## Your instructions
Your answer must be an exact copy of the entries, containing no images.

= Beginning of Section =

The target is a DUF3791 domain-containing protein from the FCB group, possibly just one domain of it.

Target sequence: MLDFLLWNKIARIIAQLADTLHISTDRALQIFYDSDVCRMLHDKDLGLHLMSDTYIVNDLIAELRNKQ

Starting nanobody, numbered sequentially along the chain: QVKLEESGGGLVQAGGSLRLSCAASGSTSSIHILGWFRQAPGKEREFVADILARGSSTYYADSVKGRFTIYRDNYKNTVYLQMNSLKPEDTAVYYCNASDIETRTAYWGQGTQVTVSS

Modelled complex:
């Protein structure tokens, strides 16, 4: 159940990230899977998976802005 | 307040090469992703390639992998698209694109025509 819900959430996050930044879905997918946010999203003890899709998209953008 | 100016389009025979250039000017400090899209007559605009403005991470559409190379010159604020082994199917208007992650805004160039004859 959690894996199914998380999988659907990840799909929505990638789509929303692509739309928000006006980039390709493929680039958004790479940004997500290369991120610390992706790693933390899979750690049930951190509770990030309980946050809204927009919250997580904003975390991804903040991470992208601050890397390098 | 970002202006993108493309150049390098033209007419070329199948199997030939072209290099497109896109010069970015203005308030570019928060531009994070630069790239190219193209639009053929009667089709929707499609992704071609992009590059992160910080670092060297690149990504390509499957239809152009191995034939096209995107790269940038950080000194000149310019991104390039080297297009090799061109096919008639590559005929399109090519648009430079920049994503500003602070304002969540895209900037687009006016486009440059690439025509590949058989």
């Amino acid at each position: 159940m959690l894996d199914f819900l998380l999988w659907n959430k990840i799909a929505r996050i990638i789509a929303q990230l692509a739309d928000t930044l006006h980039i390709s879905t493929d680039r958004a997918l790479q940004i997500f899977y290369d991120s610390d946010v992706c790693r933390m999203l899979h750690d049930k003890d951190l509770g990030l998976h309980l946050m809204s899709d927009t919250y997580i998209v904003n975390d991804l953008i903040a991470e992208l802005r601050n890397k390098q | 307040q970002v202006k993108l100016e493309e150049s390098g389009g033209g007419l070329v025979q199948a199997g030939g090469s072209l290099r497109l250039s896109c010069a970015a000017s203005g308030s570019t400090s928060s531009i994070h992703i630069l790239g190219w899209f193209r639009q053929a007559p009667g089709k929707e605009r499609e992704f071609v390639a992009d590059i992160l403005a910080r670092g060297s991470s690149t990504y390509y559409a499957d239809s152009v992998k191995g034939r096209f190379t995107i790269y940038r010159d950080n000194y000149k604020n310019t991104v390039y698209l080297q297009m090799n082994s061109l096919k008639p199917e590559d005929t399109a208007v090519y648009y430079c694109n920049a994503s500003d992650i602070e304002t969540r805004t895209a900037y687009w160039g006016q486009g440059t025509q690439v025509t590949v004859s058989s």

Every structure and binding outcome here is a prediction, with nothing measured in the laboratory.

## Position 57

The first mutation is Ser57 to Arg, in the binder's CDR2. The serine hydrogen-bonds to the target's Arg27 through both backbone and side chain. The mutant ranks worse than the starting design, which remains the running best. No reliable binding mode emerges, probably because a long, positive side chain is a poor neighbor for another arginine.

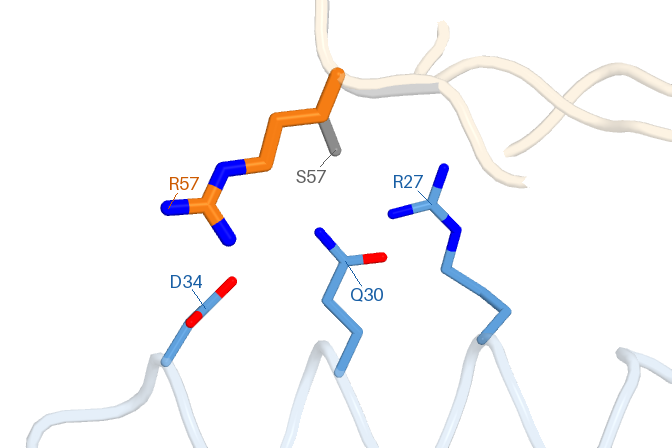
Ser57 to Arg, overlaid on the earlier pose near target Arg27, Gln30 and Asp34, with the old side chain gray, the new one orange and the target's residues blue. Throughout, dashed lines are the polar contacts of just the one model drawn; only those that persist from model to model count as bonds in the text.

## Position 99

= End of Section =

## Output
The target is a DUF3791 domain-containing protein from the FCB group, possibly just one domain of it.

Target sequence: MLDFLLWNKIARIIAQLADTLHISTDRALQIFYDSDVCRMLHDKDLGLHLMSDTYIVNDLIAELRNKQ

Starting nanobody, numbered sequentially along the chain: QVKLEESGGGLVQAGGSLRLSCAASGSTSSIHILGWFRQAPGKEREFVADILARGSSTYYADSVKGRFTIYRDNYKNTVYLQMNSLKPEDTAVYYCNASDIETRTAYWGQGTQVTVSS

Modelled complex:
């Protein structure tokens, strides 16, 4: 159940990230899977998976802005 | 307040090469992703390639992998698209694109025509 819900959430996050930044879905997918946010999203003890899709998209953008 | 100016389009025979250039000017400090899209007559605009403005991470559409190379010159604020082994199917208007992650805004160039004859 959690894996199914998380999988659907990840799909929505990638789509929303692509739309928000006006980039390709493929680039958004790479940004997500290369991120610390992706790693933390899979750690049930951190509770990030309980946050809204927009919250997580904003975390991804903040991470992208601050890397390098 | 970002202006993108493309150049390098033209007419070329199948199997030939072209290099497109896109010069970015203005308030570019928060531009994070630069790239190219193209639009053929009667089709929707499609992704071609992009590059992160910080670092060297690149990504390509499957239809152009191995034939096209995107790269940038950080000194000149310019991104390039080297297009090799061109096919008639590559005929399109090519648009430079920049994503500003602070304002969540895209900037687009006016486009440059690439025509590949058989």
């Amino acid at each position: 159940m959690l894996d199914f819900l998380l999988w659907n959430k990840i799909a929505r996050i990638i789509a929303q990230l692509a739309d928000t930044l006006h980039i390709s879905t493929d680039r958004a997918l790479q940004i997500f899977y290369d991120s610390d946010v992706c790693r933390m999203l899979h750690d049930k003890d951190l509770g990030l998976h309980l946050m809204s899709d927009t919250y997580i998209v904003n975390d991804l953008i903040a991470e992208l802005r601050n890397k390098q | 307040q970002v202006k993108l100016e493309e150049s390098g389009g033209g007419l070329v025979q199948a199997g030939g090469s072209l290099r497109l250039s896109c010069a970015a000017s203005g308030s570019t400090s928060s531009i994070h992703i630069l790239g190219w899209f193209r639009q053929a007559p009667g089709k929707e605009r499609e992704f071609v390639a992009d590059i992160l403005a910080r670092g060297s991470s690149t990504y390509y559409a499957d239809s152009v992998k191995g034939r096209f190379t995107i790269y940038r010159d950080n000194y000149k604020n310019t991104v390039y698209l080297q297009m090799n082994s061109l096919k008639p199917e590559d005929t399109a208007v090519y648009y430079c694109n920049a994503s500003d992650i602070e304002t969540r805004t895209a900037y687009w160039g006016q486009g440059t025509q690439v025509t590949v004859s058989s």

Every structure and binding outcome here is a prediction, with nothing measured in the laboratory.

## Position 57

The first mutation is Ser57 to Arg, in the binder's CDR2. The serine hydrogen-bonds to the target's Arg27 through both backbone and side chain. The mutant ranks worse than the starting design, which remains the running best. No reliable binding mode emerges, probably because a long, positive side chain is a poor neighbor for another arginine.

Ser57 to Arg, overlaid on the earlier pose near target Arg27, Gln30 and Asp34, with the old side chain gray, the new one orange and the target's residues blue. Throughout, dashed lines are the polar contacts of just the one model drawn; only those that persist from model to model count as bonds in the text.

## Position 99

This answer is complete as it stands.